Valentia Slate, a natural stone which has been used since at least 1816, has recently been awarded the Status of “International Union of Geological Sciences Heritage Stone”. This coveted status is awarded only to stones that have a long history of significant use and which are still available for conservation purposes. Valentia Slate has been used in many landmark buildings internationally, including the floors and roofs of the House of Commons in London, and in 2022 was used to reroof the Rubrics in Trinity. Valentia Slate joins Connemara Marble as the only Irish stone types currently with this designation of which there are 55 globally.

Research by the Trinity research group STONEBUILT Ireland ( based in Geology in the School of Natural Sciences and led by Professor Patrick Wyse Jackson and Dr Louise Caulfield, in collaboration with colleagues at Valentia Slate Company Ltd and Carrig Conservation Consultants, has resulted in this global designation.

Valentia Slate has all of the qualities needed for excellence in construction and domestic use. It is extracted underground on Valentia Island in the same facility that was opened by Peter Fitzgerald, the Knight of Kerry, in 1816. The company operates a zero-waste policy in extracting slate for a wide variety of purposes including flooring, roofing slates, kitchen countertops and funerary headstones.

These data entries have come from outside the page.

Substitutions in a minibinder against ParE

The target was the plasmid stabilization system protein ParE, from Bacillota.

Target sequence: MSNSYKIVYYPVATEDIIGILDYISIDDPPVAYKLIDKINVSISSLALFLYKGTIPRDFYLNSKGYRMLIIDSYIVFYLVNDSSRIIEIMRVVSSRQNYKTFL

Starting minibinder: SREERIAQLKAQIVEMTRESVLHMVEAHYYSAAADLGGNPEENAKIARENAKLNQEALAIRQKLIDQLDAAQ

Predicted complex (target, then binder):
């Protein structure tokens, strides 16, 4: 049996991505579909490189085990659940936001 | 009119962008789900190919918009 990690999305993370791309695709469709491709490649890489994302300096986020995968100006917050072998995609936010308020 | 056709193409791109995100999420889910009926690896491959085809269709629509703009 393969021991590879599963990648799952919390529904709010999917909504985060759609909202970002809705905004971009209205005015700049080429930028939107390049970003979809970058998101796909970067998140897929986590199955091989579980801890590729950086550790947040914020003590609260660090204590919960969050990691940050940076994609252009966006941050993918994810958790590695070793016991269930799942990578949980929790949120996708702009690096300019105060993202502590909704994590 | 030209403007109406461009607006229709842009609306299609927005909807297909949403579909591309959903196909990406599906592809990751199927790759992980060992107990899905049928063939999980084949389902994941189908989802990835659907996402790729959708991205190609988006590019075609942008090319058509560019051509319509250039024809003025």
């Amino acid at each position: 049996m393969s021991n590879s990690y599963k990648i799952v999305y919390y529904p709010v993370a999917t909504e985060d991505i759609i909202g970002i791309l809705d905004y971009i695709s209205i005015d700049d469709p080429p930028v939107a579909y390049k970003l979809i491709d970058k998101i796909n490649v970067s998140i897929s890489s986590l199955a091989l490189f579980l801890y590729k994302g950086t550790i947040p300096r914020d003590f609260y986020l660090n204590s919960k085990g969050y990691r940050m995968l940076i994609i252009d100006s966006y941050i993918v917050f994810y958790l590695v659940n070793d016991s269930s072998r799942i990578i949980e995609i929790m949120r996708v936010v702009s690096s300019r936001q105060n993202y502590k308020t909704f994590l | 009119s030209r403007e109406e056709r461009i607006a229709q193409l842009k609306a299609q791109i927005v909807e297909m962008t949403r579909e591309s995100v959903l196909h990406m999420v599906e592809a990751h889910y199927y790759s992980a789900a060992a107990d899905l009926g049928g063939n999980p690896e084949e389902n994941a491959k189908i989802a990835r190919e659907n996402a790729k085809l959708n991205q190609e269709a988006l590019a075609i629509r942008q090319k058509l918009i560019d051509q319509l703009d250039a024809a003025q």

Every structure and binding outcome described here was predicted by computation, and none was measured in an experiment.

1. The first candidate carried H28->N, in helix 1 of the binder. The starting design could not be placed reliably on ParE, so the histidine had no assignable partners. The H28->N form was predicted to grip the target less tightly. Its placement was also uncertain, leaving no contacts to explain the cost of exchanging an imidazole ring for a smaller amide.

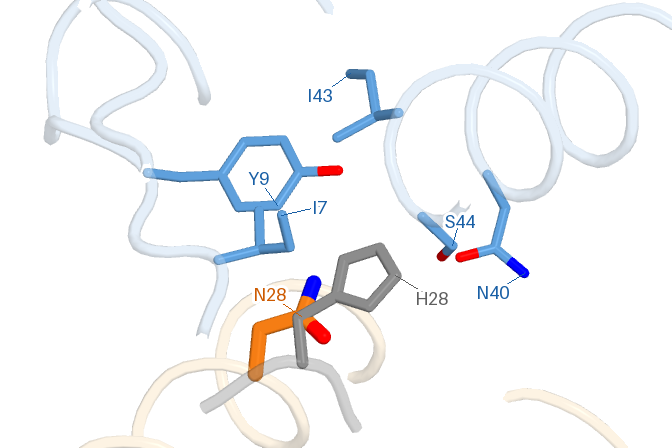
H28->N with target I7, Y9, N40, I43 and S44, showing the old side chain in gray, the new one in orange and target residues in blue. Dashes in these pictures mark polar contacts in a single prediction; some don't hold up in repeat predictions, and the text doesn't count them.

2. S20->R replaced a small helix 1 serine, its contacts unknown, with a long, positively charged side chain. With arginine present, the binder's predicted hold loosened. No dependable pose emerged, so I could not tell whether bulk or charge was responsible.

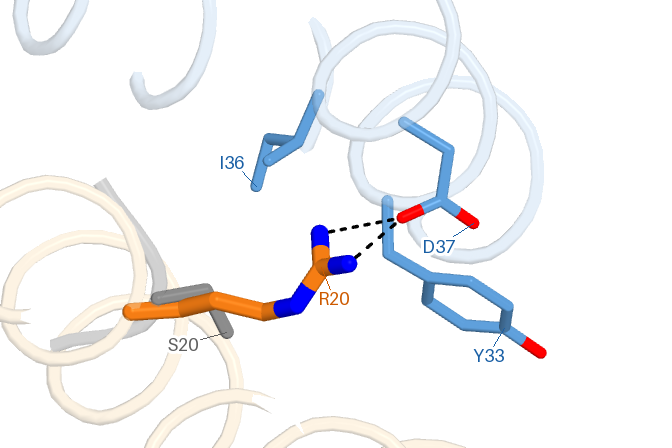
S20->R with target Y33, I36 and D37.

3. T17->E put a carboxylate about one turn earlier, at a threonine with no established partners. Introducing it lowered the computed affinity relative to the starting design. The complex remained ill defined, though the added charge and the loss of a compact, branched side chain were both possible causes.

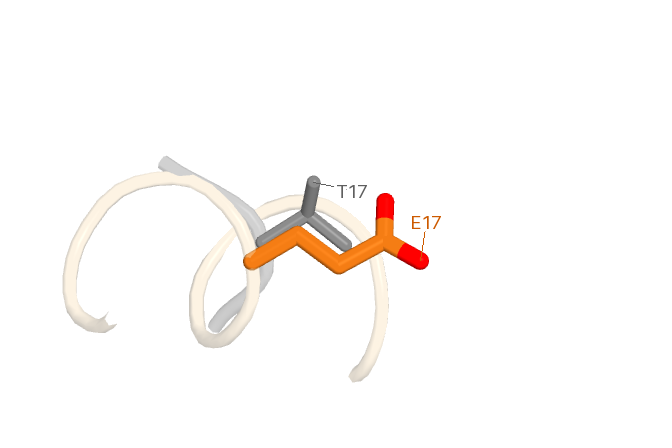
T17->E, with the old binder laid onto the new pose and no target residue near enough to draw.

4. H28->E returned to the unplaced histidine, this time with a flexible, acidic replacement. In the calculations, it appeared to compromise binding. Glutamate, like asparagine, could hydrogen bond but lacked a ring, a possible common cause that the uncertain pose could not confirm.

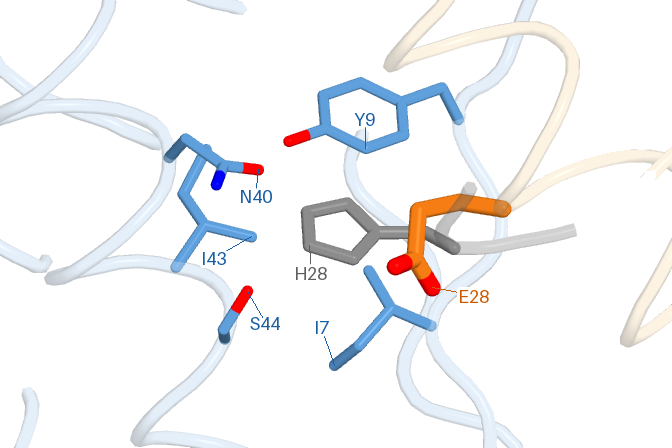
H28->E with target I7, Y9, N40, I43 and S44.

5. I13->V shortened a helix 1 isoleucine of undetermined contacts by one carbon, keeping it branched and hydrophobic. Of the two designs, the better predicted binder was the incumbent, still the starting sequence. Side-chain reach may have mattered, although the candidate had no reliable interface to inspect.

Worldwide, buildings are major emitters of greenhouse gases. Natural stone is a very low-carbon building material and Valentia Slate is delighted to be part of a modern trend to use more natural stone and timber in architecture, simply because this approach is better for the climate.

Professor Patrick Wyse Jackson noted that “Valentia Slate is a unique stone type that only occurs in Co. Kerry. Its characteristics allowed it to be split into roofing slates but also large slabs and it was utilised for a wide variety of domestic and commercial applications. Amongst the more unusual uses were for headstones, garden benches, billiard tables, water tanks, and walling for bonded warehouses. The research project STONEBUILT Ireland, funded by the Geological Survey Ireland and Office of Public Works, enabled research on this important sustainable commodity.”

Aidan Forde, a geologist, is owner of Valentia Slate Company Ltd and commented: “This recognition is also of the expert and hard-working staff of Valentia Slate who have made the company what it is today. This award is recognition, not only of their own efforts in keeping Valentia Slate available for use in sustainable construction, but also the work of the many generations of South Kerry people who worked at the quarry.”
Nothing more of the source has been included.